*TASK BRIEF*: Copy the records below exactly, starting at the line that contains "Binder edit p.Thr36Ile, with" and ending at the line that contains "Client: And p.Asn3Ser with p.Glu54Lys?"; leave out any pictures.

*GIVEN DATA*:
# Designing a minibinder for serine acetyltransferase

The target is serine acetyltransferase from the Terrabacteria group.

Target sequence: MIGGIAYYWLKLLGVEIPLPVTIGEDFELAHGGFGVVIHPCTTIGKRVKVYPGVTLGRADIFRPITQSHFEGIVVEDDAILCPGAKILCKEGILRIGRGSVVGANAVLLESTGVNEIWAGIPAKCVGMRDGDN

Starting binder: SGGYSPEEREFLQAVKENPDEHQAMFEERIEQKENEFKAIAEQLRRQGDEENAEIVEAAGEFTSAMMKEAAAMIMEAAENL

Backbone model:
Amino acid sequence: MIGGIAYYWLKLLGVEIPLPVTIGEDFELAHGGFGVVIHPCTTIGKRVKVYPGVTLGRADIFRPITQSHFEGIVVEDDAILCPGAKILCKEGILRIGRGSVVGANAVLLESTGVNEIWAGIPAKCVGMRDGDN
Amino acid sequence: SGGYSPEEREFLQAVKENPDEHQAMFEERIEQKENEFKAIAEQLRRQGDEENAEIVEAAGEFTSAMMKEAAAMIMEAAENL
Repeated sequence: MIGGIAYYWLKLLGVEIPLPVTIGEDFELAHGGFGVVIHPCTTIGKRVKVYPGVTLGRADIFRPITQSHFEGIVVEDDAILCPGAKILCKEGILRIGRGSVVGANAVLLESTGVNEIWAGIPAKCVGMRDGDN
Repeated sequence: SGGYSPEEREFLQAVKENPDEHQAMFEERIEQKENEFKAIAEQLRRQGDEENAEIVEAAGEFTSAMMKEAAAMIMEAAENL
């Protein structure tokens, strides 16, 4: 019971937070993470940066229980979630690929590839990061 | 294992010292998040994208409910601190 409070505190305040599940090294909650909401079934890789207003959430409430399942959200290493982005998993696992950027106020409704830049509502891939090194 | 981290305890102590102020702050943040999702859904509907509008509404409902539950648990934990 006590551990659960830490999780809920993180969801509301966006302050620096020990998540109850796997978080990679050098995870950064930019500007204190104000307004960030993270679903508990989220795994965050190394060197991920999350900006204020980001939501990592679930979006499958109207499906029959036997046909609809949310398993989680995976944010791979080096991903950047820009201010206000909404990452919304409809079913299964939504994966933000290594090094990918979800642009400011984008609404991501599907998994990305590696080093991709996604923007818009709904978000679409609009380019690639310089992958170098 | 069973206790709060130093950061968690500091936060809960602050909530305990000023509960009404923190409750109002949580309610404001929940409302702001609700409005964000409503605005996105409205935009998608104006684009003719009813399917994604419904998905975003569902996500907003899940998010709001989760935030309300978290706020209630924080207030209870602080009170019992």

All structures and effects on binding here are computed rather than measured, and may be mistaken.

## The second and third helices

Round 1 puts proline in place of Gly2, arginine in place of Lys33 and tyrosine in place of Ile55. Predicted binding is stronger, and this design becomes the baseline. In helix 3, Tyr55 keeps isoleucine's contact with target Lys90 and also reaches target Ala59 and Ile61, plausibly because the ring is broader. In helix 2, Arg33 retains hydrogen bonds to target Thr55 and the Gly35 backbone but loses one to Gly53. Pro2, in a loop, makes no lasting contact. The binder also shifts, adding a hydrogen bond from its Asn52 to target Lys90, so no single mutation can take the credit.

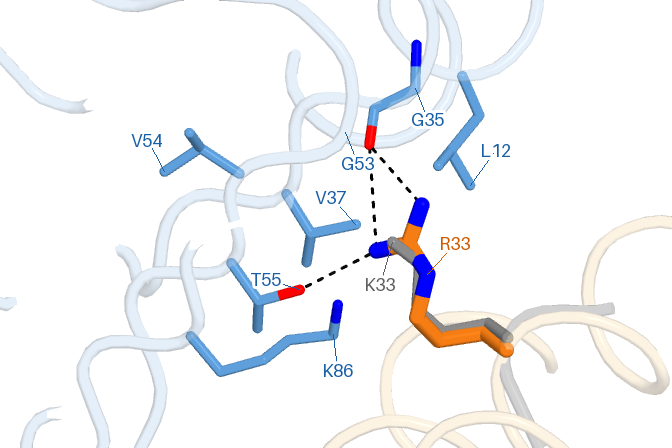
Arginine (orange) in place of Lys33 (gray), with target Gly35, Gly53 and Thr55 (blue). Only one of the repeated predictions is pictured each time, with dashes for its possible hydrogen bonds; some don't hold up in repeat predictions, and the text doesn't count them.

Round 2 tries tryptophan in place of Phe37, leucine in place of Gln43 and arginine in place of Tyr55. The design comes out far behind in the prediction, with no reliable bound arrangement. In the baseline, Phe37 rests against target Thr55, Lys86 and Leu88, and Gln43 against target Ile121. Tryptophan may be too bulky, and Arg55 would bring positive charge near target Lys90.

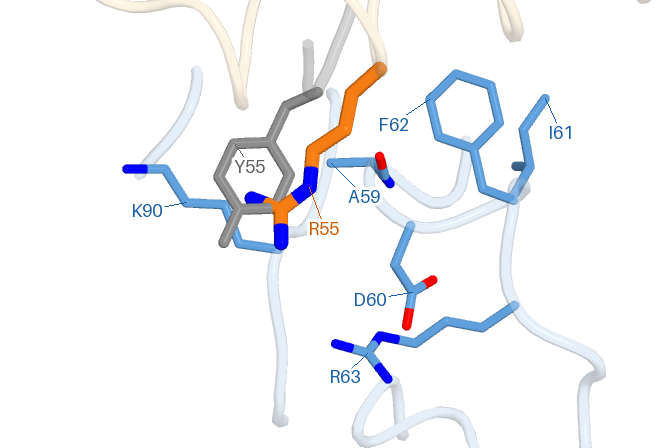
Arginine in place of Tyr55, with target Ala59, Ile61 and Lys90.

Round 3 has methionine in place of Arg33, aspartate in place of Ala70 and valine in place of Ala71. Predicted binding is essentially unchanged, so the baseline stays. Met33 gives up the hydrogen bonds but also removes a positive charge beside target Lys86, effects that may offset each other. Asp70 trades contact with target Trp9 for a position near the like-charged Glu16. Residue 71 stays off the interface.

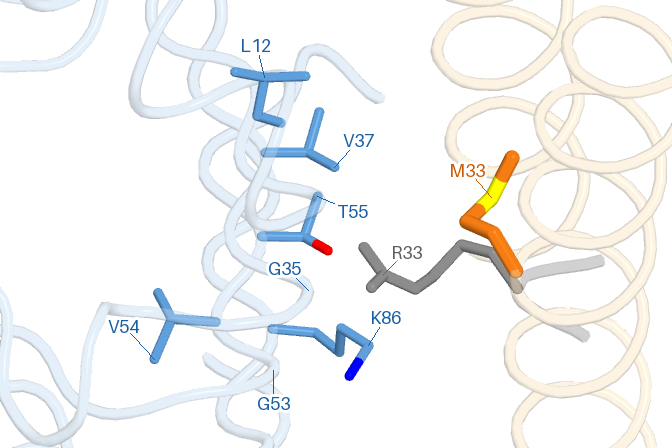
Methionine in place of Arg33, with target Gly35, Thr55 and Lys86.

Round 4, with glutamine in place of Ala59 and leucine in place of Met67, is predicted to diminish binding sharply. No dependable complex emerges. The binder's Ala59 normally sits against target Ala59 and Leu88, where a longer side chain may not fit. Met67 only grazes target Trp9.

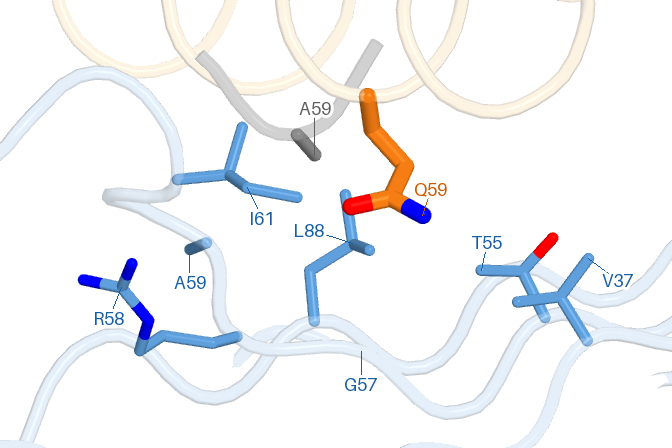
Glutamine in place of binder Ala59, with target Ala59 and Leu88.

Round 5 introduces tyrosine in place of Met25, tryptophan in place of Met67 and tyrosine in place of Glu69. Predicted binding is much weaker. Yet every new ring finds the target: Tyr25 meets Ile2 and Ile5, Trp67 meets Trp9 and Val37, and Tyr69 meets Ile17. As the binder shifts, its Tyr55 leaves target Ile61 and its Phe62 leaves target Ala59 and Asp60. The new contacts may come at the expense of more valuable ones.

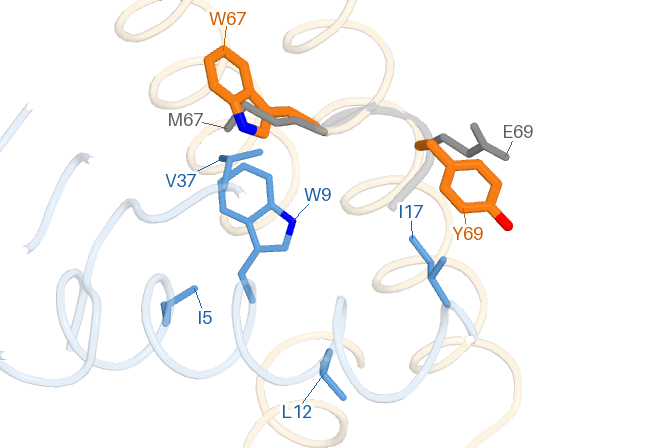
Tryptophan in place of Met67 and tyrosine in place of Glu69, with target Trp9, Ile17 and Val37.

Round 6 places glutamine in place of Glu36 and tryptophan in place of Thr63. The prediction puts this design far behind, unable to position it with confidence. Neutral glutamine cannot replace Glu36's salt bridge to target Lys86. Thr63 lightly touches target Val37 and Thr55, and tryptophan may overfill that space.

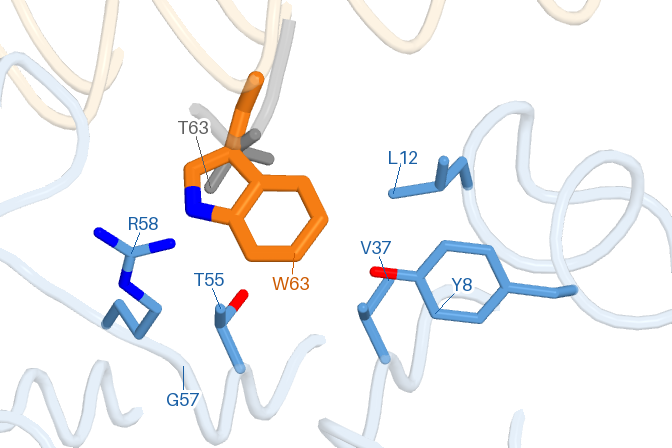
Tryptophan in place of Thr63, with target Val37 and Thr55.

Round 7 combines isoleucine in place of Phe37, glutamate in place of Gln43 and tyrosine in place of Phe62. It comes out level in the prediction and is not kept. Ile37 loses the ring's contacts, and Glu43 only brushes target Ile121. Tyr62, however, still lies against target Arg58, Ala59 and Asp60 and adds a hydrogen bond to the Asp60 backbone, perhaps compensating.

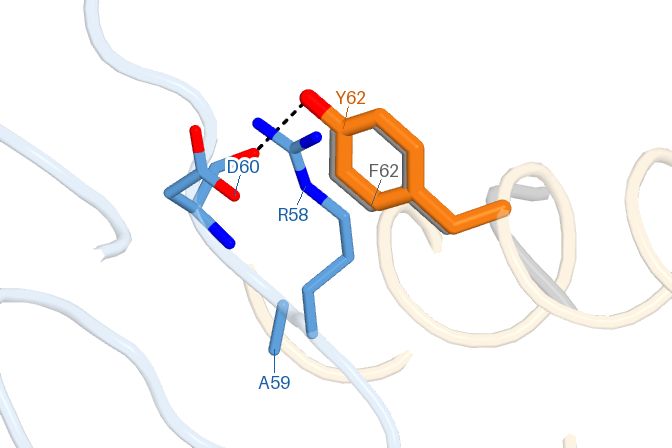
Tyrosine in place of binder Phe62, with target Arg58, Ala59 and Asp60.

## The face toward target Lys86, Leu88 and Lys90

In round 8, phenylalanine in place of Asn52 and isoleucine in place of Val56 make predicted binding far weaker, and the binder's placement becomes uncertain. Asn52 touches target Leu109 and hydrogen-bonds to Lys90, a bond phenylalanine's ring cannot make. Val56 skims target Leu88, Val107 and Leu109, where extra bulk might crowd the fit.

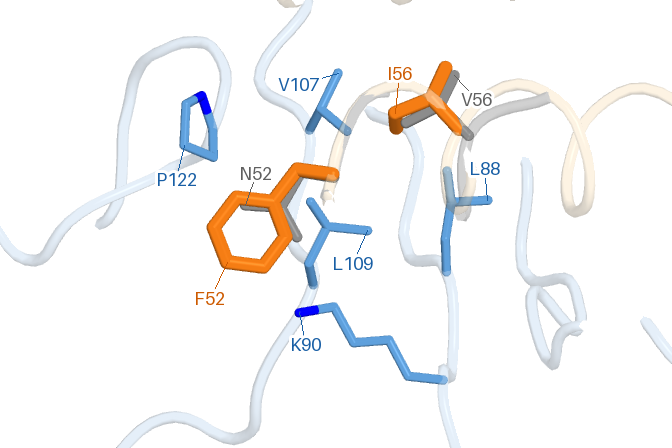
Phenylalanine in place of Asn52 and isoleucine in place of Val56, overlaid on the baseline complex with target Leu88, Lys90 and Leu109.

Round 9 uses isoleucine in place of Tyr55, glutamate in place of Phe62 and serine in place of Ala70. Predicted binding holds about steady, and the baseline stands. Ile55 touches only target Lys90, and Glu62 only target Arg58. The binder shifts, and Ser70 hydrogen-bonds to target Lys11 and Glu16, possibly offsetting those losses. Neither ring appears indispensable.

---

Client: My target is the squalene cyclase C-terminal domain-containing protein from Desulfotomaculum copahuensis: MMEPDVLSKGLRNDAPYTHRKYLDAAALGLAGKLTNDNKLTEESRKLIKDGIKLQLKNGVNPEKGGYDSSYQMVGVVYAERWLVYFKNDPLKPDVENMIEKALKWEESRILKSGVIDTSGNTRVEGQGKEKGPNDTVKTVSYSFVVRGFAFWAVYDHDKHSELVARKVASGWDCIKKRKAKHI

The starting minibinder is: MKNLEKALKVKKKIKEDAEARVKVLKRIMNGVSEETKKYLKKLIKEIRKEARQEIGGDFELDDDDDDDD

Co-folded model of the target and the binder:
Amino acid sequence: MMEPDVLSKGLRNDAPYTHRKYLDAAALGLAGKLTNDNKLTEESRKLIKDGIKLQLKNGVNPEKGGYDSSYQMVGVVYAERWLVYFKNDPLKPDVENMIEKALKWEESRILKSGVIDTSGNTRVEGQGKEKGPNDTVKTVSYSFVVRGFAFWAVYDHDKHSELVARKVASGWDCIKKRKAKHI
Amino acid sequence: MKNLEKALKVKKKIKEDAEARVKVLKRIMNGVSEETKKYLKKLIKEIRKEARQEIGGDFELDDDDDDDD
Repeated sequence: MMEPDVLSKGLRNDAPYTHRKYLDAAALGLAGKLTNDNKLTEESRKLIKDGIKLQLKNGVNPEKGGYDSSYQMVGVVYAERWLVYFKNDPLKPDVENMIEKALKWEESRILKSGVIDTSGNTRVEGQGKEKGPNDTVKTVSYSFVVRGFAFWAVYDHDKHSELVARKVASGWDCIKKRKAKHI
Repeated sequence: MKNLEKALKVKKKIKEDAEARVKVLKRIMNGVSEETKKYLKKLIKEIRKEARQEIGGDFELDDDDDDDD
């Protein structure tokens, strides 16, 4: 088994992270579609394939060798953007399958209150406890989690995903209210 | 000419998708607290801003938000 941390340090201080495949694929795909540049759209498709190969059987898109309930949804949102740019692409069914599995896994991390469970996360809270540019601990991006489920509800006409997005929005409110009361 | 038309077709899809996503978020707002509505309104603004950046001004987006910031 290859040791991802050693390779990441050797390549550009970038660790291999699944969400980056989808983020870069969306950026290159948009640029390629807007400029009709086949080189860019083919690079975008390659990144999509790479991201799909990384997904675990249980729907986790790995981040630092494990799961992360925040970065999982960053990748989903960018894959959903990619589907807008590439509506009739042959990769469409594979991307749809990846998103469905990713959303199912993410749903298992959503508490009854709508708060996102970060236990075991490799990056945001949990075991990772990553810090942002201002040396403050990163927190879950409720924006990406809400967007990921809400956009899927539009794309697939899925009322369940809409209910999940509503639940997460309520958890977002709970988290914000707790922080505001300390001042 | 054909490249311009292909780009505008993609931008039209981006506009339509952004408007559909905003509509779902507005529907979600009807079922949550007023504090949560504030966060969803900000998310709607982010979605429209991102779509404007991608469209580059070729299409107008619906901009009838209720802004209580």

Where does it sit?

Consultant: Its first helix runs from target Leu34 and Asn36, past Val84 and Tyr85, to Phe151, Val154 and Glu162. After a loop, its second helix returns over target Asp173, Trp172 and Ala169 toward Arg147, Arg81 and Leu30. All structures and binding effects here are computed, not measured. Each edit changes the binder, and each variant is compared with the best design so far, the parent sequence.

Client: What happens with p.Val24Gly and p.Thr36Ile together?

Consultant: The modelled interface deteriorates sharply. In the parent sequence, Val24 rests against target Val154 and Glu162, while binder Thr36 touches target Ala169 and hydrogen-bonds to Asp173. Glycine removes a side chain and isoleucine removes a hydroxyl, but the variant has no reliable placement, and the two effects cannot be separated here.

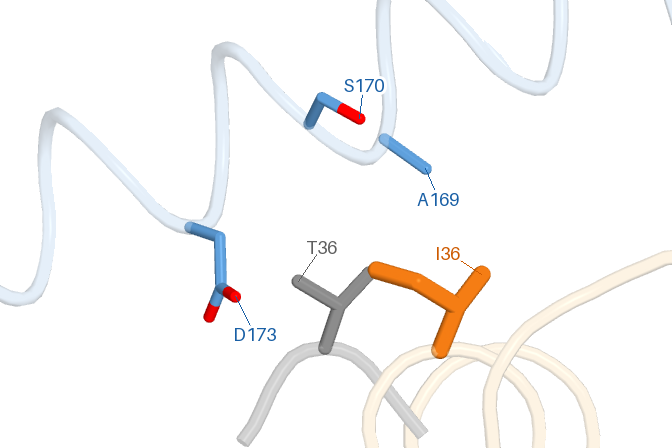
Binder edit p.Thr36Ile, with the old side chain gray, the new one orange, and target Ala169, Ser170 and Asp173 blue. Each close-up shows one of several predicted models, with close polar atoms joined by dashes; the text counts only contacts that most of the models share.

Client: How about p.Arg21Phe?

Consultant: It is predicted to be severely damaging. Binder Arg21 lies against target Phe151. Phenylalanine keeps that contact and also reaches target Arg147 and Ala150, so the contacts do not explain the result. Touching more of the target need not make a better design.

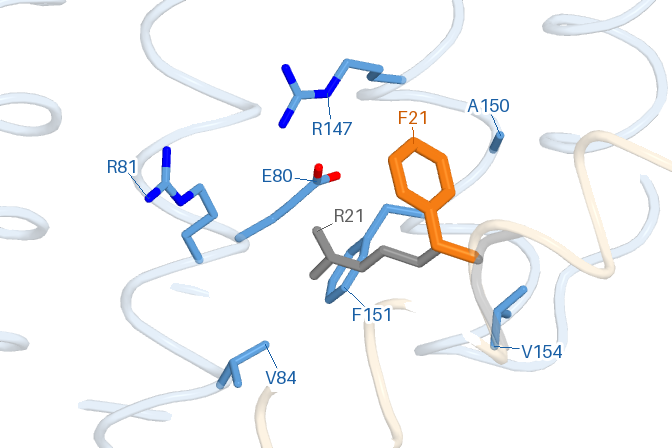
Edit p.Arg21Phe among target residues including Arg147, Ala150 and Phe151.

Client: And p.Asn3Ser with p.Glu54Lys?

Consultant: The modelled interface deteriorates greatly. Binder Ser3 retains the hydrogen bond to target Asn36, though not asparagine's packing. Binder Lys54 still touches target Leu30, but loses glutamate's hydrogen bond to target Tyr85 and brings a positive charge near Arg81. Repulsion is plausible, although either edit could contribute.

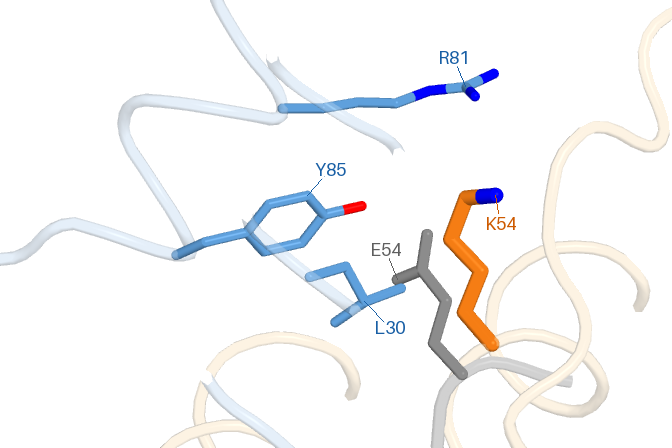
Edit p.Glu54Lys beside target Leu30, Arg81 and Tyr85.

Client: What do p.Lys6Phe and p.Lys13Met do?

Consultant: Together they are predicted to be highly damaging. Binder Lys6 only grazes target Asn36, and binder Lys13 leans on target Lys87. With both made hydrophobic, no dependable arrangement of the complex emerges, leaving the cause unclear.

*ANSWER TO THIS PROBLEM*:
Binder edit p.Thr36Ile, with the old side chain gray, the new one orange, and target Ala169, Ser170 and Asp173 blue. Each close-up shows one of several predicted models, with close polar atoms joined by dashes; the text counts only contacts that most of the models share.

Client: How about p.Arg21Phe?

Consultant: It is predicted to be severely damaging. Binder Arg21 lies against target Phe151. Phenylalanine keeps that contact and also reaches target Arg147 and Ala150, so the contacts do not explain the result. Touching more of the target need not make a better design.

Edit p.Arg21Phe among target residues including Arg147, Ala150 and Phe151.

Client: And p.Asn3Ser with p.Glu54Lys?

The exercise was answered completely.